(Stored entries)
───
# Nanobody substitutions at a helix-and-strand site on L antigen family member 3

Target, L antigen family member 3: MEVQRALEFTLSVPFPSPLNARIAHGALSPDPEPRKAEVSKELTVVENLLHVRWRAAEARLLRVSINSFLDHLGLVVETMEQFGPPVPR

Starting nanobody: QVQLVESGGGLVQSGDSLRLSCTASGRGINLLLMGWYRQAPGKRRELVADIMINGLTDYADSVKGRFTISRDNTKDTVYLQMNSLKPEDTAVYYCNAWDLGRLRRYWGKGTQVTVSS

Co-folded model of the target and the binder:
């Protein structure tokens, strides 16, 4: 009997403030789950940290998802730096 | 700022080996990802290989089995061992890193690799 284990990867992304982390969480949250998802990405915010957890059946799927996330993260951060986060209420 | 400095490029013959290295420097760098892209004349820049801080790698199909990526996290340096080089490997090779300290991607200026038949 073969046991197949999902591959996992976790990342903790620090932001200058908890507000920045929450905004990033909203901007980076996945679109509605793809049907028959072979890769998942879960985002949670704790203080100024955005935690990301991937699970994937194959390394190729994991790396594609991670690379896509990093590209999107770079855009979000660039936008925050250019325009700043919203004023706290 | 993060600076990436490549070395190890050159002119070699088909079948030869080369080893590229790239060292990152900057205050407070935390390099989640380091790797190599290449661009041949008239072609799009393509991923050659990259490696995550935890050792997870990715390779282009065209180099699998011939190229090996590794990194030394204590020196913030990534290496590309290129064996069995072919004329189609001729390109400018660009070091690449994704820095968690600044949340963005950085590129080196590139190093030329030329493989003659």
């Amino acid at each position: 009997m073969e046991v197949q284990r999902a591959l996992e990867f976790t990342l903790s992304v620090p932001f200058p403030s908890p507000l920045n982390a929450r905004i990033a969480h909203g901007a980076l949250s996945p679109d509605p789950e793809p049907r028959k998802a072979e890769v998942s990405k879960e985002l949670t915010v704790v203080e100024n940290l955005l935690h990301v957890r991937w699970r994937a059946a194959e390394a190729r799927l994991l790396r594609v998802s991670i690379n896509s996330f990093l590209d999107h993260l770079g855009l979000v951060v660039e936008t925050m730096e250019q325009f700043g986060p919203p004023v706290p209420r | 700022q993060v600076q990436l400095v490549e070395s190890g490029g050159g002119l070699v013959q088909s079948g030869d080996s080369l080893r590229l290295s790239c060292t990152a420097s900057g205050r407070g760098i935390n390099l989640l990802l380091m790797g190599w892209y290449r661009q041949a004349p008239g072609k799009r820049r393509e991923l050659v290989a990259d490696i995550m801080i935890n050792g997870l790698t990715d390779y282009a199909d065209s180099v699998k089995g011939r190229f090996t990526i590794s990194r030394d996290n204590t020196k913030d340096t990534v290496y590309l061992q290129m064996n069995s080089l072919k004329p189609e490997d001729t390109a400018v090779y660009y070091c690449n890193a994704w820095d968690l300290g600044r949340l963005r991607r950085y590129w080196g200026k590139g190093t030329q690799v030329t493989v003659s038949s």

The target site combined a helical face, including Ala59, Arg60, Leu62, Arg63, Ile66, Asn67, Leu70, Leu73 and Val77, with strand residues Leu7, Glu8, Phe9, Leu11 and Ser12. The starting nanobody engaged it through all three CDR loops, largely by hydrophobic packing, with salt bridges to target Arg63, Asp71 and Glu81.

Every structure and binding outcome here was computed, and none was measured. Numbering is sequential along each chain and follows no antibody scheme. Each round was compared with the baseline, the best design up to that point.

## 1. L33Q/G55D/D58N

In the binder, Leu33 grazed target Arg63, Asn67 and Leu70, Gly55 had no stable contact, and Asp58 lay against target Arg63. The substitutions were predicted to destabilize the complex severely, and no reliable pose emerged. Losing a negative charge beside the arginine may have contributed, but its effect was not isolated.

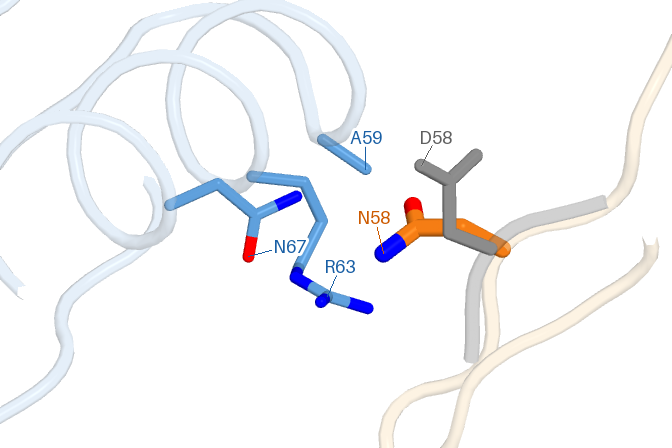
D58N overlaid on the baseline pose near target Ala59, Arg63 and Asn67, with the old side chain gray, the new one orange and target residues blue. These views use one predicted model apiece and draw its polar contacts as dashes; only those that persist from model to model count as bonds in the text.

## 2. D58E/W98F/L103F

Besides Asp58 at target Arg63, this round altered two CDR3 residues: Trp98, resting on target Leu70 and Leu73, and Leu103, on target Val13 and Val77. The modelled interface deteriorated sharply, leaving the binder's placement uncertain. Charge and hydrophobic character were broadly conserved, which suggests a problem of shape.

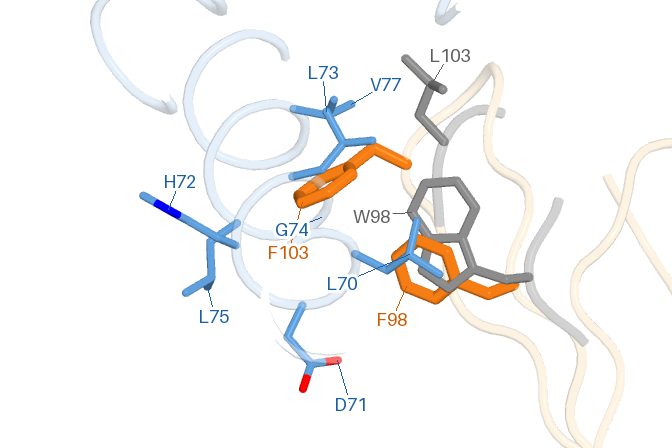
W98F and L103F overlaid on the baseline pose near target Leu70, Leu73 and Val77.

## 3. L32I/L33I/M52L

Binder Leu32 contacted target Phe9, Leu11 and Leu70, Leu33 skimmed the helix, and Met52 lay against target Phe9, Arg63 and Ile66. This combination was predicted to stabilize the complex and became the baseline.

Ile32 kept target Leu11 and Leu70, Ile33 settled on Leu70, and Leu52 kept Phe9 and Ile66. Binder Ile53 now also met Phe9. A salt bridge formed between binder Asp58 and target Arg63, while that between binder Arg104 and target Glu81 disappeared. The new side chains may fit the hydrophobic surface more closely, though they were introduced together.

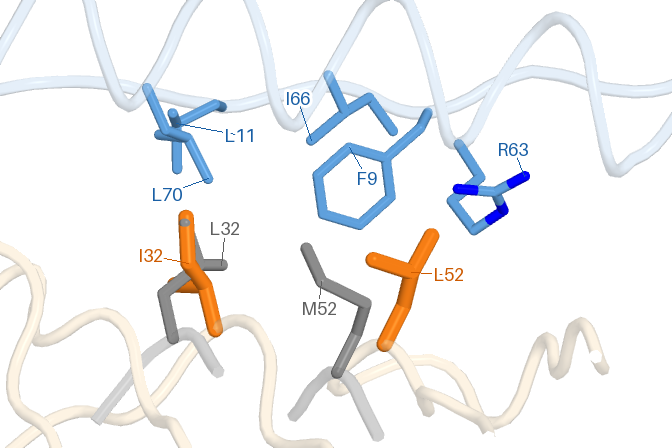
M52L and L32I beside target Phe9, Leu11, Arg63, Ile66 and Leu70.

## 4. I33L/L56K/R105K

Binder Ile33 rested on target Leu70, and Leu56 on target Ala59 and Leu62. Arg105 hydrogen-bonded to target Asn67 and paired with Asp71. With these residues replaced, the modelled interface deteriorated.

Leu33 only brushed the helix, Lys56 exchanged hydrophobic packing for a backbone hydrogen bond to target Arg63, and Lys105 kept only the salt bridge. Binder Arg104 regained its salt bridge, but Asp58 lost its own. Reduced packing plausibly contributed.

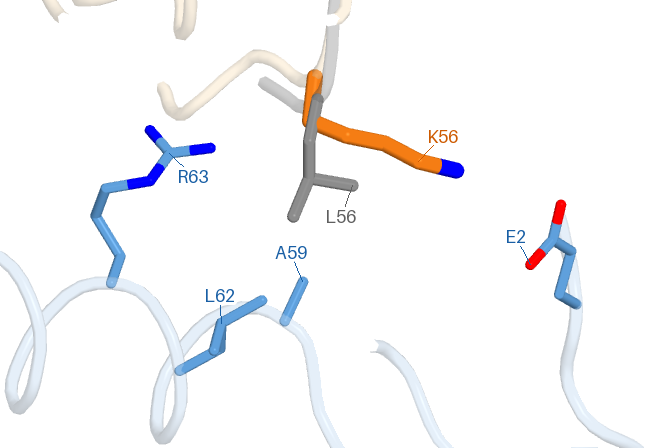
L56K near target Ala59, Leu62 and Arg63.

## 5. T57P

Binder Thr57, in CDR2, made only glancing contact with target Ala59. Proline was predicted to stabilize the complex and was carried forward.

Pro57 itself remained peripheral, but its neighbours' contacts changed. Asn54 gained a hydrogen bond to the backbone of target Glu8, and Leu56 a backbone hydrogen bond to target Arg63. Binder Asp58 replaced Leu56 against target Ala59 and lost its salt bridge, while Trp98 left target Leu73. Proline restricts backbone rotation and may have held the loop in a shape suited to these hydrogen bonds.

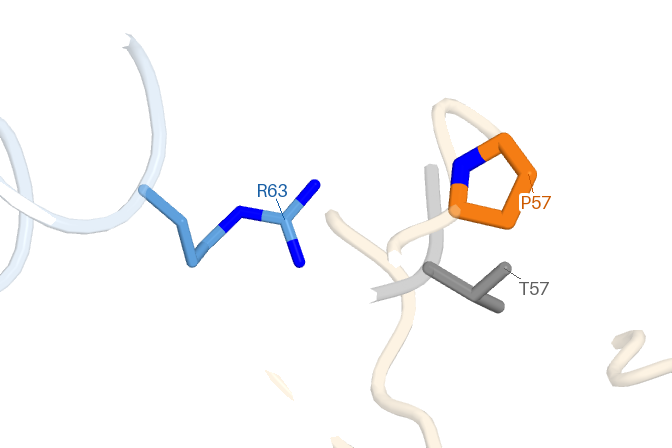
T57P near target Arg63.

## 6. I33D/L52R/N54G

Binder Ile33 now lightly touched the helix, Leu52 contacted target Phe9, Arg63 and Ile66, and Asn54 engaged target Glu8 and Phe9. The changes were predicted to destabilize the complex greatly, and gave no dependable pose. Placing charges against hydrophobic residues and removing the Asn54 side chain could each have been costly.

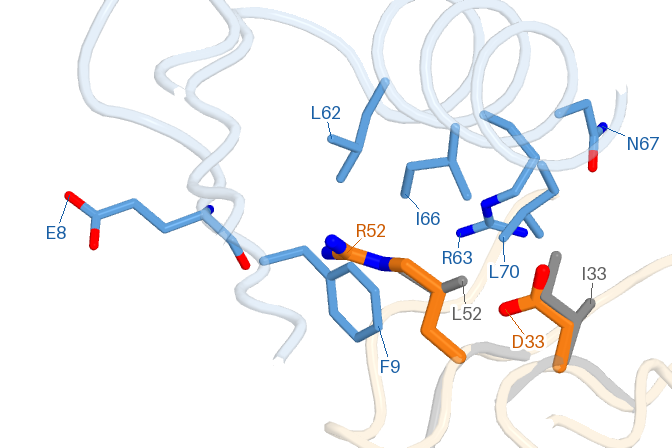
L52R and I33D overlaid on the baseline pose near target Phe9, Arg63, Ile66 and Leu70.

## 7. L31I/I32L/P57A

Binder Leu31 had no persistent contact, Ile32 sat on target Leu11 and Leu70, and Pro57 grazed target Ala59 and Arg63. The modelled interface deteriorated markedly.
───
• _Activity_: Look over the records above and say how many lines hold the word "while", giving the number alone.

• _Written reply_: 2